>>>>>

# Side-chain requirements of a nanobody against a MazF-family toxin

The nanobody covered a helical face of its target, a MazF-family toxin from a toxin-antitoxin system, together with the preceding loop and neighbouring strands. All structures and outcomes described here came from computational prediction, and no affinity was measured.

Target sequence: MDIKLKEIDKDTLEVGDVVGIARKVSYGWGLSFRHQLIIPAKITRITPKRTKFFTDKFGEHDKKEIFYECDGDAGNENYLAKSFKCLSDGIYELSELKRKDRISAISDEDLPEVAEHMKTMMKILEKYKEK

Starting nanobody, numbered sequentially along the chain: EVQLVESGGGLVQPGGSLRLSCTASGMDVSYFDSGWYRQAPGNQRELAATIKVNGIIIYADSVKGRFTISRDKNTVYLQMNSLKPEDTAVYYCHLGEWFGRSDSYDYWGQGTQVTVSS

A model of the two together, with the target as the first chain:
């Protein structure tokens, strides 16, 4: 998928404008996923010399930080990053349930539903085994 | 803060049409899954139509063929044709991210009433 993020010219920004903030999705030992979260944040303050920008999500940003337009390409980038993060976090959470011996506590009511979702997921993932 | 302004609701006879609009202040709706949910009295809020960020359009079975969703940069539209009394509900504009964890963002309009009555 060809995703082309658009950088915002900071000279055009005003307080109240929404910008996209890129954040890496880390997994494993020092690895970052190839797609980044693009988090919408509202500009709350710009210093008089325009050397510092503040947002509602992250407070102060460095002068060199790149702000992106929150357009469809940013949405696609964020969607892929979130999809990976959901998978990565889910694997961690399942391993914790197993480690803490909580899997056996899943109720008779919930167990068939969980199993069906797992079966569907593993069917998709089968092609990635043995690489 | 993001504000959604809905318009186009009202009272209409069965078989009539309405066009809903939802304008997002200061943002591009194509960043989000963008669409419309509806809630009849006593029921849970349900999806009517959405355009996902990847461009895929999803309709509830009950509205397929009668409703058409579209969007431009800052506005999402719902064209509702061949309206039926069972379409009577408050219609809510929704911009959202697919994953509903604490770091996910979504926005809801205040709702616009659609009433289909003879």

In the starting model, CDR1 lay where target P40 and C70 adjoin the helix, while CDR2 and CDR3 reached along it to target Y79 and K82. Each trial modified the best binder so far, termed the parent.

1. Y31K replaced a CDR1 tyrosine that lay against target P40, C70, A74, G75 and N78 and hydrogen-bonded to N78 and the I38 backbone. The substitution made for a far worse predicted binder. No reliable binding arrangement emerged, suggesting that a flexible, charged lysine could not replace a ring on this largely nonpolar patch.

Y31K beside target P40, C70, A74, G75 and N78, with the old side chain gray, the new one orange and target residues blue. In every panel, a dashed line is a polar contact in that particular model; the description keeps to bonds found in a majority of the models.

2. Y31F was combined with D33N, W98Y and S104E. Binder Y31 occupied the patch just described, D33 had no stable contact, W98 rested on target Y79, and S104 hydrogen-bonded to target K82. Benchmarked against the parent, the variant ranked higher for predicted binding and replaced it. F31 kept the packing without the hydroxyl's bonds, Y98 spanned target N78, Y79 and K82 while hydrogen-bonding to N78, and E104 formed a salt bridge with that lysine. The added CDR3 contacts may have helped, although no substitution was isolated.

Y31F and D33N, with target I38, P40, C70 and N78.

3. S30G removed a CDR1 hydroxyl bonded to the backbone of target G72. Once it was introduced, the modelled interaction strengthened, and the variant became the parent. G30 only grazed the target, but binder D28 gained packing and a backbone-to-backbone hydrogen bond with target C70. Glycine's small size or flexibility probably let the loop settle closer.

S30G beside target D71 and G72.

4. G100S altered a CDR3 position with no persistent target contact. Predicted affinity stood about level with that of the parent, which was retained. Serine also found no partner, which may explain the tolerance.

<<<<<
>>>>>

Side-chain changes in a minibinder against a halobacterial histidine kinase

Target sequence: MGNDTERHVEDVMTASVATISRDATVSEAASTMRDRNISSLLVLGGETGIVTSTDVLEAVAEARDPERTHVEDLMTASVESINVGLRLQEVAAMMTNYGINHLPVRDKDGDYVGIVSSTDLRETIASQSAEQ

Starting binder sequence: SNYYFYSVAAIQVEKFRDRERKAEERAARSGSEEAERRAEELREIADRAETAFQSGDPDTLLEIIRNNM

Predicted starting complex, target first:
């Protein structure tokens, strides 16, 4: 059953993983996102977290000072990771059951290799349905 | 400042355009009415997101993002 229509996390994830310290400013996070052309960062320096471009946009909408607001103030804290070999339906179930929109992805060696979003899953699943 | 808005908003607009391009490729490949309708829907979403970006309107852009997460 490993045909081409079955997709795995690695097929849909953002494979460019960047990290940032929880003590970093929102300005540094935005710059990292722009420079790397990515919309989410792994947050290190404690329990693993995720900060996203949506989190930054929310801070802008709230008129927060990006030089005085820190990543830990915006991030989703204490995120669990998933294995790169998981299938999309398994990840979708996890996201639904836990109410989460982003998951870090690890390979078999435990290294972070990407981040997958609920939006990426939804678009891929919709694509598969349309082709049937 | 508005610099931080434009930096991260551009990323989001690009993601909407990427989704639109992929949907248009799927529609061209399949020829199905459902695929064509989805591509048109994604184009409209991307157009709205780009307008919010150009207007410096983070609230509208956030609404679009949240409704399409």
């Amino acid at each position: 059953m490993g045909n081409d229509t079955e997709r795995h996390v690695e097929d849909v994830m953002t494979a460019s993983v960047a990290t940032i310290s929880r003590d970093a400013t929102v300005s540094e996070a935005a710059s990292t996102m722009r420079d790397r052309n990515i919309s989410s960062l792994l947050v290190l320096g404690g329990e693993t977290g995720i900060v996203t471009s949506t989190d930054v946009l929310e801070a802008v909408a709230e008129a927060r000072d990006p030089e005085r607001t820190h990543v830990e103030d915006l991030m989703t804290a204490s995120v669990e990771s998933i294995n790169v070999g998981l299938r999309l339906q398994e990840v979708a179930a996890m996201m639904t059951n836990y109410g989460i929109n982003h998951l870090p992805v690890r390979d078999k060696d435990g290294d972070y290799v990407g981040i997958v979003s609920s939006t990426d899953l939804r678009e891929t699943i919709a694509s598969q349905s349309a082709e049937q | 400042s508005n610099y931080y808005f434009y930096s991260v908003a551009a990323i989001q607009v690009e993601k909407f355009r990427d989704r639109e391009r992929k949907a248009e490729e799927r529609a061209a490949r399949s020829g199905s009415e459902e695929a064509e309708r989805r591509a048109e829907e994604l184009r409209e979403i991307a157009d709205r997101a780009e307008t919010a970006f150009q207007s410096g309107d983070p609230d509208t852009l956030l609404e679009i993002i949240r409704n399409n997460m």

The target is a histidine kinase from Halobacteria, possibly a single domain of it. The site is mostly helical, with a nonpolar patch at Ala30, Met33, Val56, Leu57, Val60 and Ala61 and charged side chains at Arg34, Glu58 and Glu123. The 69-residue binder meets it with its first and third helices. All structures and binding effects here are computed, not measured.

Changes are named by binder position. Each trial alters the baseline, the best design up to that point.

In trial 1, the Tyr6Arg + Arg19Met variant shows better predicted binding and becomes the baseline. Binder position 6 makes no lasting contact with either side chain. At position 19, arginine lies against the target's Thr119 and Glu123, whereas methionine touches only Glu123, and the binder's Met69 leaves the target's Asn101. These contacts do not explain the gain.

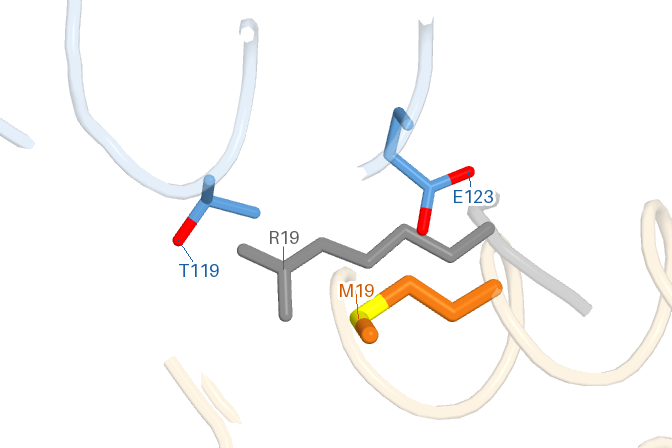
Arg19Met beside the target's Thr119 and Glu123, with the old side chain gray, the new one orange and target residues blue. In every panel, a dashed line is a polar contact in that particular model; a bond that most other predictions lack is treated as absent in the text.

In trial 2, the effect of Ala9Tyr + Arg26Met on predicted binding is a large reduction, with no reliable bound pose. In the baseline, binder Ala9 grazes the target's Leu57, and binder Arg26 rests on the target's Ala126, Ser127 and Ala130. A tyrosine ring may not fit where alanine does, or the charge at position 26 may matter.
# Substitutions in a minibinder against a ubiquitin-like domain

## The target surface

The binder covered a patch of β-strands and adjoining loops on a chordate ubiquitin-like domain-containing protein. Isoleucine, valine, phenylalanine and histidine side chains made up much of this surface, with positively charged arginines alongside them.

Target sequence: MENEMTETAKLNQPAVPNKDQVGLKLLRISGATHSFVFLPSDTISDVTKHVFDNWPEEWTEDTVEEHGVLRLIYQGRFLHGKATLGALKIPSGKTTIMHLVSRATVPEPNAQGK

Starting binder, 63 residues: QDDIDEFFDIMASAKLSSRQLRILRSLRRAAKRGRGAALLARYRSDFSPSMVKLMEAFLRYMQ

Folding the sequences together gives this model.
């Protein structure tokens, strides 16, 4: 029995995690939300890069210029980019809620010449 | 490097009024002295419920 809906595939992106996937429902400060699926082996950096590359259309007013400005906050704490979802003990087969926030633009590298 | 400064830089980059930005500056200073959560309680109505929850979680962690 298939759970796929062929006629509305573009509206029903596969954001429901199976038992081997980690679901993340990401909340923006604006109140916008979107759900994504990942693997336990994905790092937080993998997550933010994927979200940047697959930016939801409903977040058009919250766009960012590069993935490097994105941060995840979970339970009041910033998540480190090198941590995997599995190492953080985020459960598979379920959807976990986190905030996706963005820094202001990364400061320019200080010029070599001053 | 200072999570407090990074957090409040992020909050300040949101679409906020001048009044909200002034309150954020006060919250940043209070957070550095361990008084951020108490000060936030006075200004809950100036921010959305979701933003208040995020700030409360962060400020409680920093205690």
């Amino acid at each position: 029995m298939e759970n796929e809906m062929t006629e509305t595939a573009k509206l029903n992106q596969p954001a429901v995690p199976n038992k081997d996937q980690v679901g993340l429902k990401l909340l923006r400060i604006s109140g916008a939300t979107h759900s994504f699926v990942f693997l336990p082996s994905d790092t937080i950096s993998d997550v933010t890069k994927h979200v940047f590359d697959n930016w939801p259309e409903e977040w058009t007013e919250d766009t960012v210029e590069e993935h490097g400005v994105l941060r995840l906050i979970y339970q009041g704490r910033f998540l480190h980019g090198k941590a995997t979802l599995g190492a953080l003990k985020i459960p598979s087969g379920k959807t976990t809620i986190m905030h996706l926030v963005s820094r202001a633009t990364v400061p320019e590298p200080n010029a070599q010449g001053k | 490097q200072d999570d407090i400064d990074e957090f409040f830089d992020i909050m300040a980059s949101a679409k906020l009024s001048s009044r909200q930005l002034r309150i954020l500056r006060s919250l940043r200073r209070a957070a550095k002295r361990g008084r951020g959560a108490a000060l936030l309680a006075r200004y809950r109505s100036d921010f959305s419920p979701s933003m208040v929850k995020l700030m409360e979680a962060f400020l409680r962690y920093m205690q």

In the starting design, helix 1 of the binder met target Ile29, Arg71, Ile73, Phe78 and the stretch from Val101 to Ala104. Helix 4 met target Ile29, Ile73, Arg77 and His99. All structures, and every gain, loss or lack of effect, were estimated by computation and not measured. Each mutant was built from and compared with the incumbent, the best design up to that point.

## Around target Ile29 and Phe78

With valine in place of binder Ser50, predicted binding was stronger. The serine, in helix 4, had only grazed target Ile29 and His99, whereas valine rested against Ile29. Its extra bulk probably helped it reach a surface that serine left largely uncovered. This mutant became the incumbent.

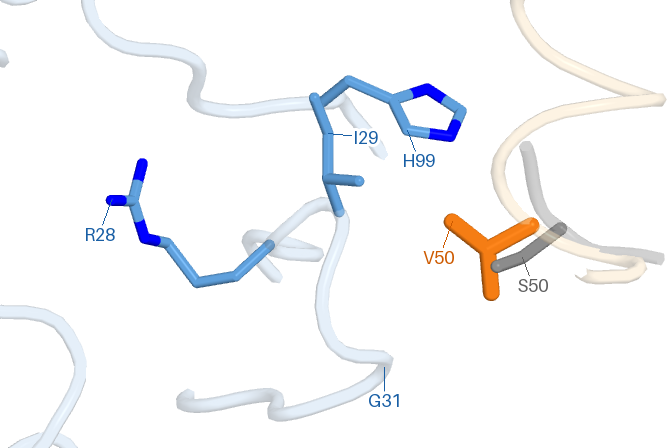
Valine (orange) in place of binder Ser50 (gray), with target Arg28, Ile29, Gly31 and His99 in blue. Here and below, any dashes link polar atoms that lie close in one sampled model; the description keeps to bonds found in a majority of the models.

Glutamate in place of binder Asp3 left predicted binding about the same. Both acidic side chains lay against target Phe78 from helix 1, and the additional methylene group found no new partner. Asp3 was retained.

<<<<<

What you have to do:
What is asked for is an exact copy of the lines above from the one containing "# Side-chain requirements" through the one containing "The nanobody covered", and only those.

Answer to this task:
# Side-chain requirements of a nanobody against a MazF-family toxin

The nanobody covered a helical face of its target, a MazF-family toxin from a toxin-antitoxin system, together with the preceding loop and neighbouring strands. All structures and outcomes described here came from computational prediction, and no affinity was measured.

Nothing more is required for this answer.